= About this task =
Locate and copy each line in the data that contains the word "placed".

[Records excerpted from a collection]

━━━━━━━━━━━━━━━━━━━━

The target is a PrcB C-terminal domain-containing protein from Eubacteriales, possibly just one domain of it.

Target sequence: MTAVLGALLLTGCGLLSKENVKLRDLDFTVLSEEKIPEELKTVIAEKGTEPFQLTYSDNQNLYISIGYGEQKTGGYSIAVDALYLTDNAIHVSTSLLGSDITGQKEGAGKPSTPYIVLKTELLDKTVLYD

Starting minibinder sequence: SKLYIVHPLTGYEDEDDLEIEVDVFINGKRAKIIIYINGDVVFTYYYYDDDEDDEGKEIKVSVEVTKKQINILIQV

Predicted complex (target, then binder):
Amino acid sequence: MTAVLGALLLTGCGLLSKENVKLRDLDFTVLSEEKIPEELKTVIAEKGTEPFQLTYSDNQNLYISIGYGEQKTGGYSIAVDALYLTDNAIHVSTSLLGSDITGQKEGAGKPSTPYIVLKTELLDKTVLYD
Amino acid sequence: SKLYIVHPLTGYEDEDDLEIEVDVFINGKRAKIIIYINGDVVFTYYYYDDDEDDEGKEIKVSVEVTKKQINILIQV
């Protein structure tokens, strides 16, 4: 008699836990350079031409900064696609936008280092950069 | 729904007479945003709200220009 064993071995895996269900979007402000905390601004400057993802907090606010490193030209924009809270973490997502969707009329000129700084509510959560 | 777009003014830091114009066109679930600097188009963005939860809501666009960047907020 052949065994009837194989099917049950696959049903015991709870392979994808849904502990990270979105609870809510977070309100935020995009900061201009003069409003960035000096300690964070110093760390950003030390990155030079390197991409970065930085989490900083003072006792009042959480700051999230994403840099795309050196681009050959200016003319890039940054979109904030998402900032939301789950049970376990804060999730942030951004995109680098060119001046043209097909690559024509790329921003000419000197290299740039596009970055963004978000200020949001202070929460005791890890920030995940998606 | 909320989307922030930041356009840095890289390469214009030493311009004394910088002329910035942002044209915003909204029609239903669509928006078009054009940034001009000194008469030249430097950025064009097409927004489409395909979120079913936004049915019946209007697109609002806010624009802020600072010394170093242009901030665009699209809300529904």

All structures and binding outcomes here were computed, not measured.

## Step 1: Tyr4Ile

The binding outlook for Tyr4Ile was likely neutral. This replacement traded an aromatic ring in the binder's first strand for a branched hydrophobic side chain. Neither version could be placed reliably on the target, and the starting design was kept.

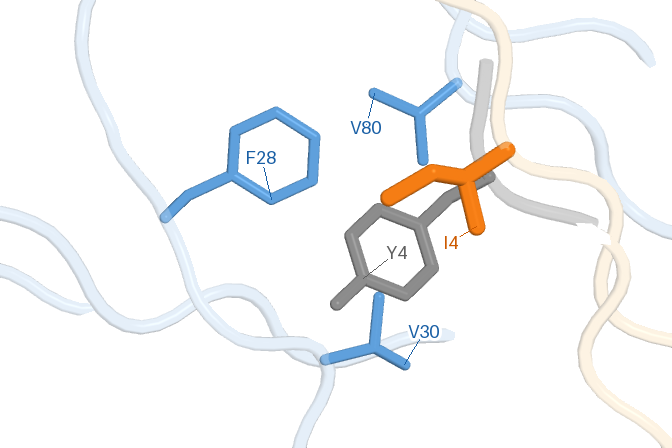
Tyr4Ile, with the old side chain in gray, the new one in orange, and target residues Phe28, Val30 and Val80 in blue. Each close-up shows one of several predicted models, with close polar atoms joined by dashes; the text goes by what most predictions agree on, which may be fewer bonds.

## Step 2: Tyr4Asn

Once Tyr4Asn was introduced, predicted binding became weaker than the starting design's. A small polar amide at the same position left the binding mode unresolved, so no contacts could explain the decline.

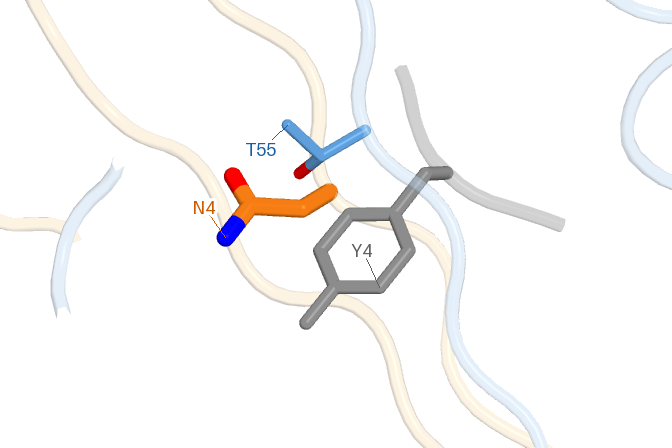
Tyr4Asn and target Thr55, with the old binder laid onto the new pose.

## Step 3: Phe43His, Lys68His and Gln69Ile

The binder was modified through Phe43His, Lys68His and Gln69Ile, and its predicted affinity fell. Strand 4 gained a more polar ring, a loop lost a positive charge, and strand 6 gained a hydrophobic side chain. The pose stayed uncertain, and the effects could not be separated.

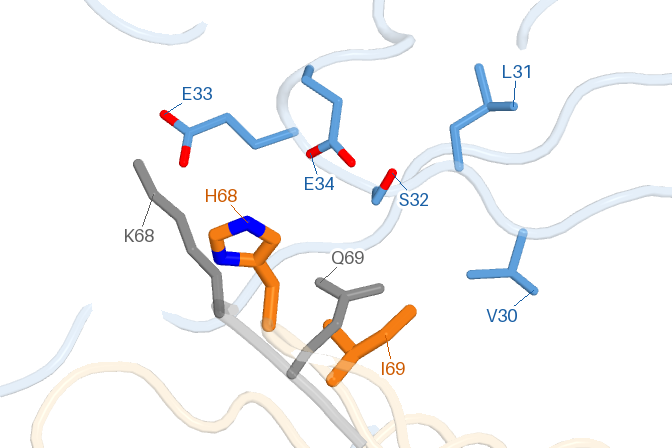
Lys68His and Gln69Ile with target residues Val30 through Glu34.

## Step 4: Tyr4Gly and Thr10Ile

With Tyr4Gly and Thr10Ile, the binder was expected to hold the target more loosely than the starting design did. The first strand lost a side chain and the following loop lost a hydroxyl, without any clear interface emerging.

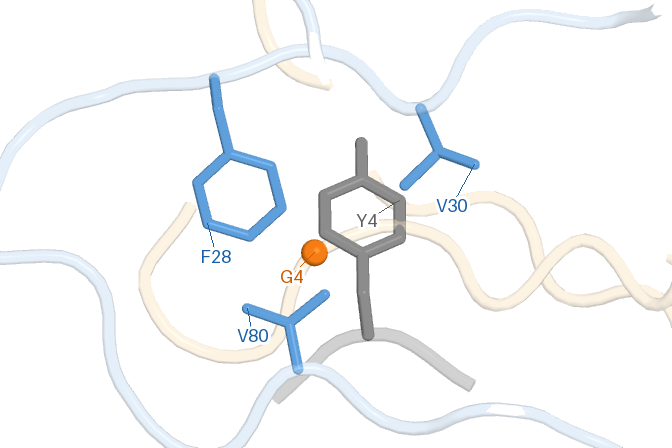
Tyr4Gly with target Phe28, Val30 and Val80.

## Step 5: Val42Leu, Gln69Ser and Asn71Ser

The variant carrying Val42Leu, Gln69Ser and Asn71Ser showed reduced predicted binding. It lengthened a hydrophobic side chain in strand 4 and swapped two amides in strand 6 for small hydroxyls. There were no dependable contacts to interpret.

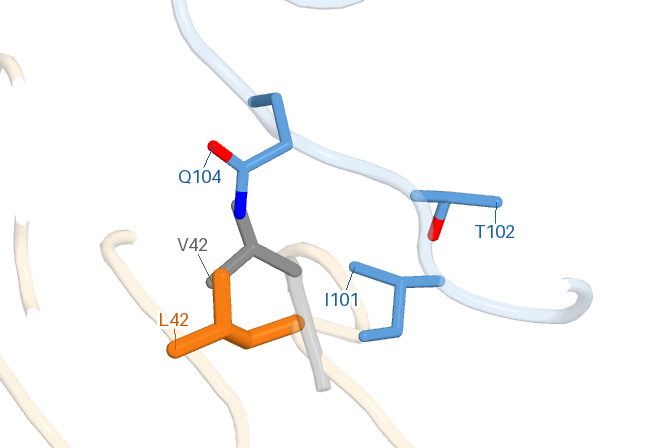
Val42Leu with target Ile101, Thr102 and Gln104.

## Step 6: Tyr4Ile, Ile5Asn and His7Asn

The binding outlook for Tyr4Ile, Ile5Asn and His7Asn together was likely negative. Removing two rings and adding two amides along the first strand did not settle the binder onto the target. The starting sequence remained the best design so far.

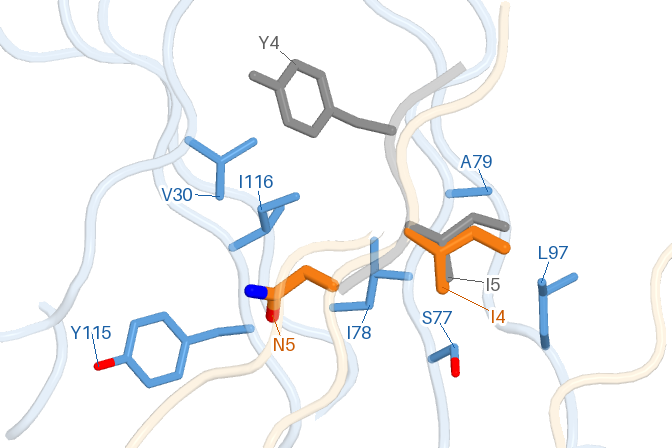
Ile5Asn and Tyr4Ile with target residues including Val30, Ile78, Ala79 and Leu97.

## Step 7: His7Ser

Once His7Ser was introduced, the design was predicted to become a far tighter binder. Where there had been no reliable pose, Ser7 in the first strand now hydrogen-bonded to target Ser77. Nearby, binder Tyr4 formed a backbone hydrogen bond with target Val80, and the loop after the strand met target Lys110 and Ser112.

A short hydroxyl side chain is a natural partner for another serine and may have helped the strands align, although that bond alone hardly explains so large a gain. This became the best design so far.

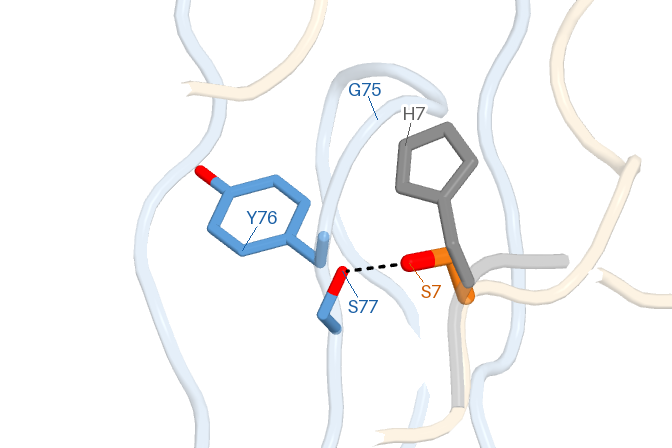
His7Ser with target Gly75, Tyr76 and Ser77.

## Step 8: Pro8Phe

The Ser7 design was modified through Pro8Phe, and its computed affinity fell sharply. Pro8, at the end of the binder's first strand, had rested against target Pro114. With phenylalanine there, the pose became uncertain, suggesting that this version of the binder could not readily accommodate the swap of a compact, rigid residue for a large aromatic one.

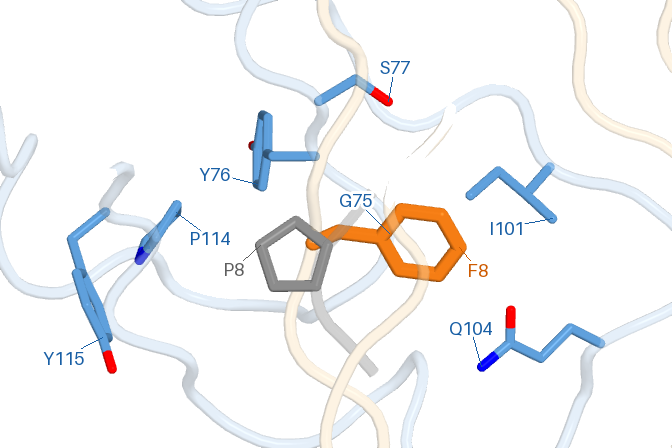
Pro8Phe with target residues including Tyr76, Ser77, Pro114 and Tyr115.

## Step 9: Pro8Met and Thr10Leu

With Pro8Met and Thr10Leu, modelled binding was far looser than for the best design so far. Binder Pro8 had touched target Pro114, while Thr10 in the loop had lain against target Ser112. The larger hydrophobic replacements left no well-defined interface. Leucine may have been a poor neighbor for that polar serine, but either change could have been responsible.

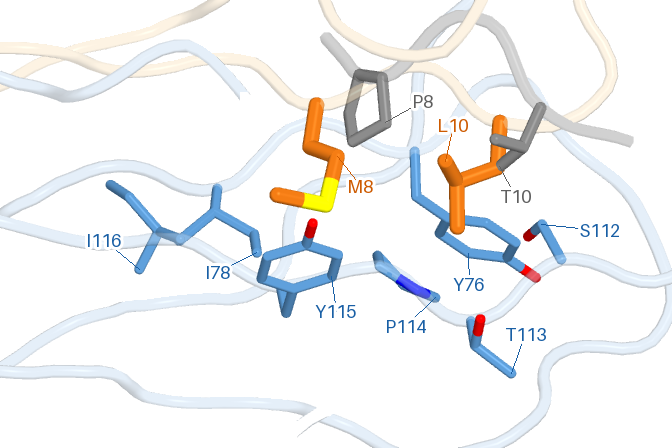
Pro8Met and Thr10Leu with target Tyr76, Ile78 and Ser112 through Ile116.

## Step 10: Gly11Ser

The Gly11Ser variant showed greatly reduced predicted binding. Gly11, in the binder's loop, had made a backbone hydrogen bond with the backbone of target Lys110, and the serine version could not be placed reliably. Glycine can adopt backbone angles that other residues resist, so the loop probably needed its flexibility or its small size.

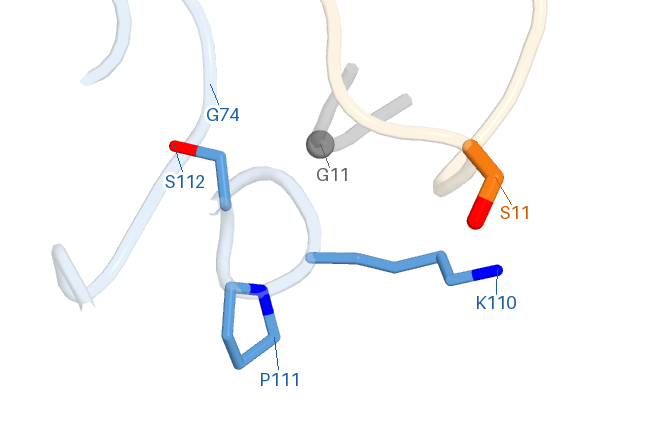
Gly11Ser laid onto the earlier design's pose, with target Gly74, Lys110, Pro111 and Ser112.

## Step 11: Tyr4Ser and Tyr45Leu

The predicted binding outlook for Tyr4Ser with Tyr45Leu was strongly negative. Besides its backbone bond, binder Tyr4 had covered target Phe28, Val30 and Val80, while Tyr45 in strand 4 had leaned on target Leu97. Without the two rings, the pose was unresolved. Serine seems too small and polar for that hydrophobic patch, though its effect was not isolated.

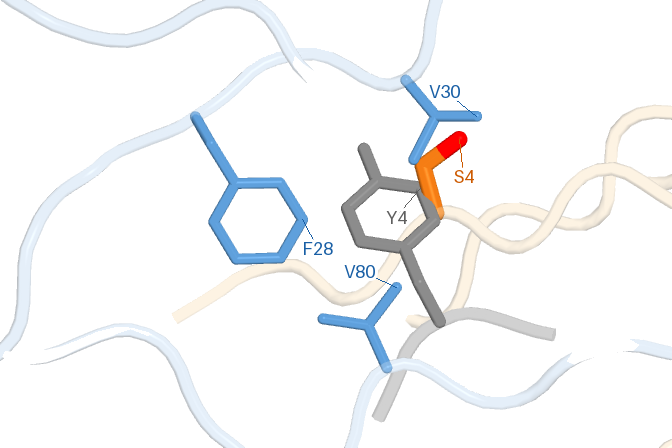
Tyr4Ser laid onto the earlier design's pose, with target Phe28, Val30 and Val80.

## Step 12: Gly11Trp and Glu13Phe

━━━━━━━━━━━━━━━━━━━━

= Solution for this task =
The binding outlook for Tyr4Ile was likely neutral. This replacement traded an aromatic ring in the binder's first strand for a branched hydrophobic side chain. Neither version could be placed reliably on the target, and the starting design was kept.
The Gly11Ser variant showed greatly reduced predicted binding. Gly11, in the binder's loop, had made a backbone hydrogen bond with the backbone of target Lys110, and the serine version could not be placed reliably. Glycine can adopt backbone angles that other residues resist, so the loop probably needed its flexibility or its small size.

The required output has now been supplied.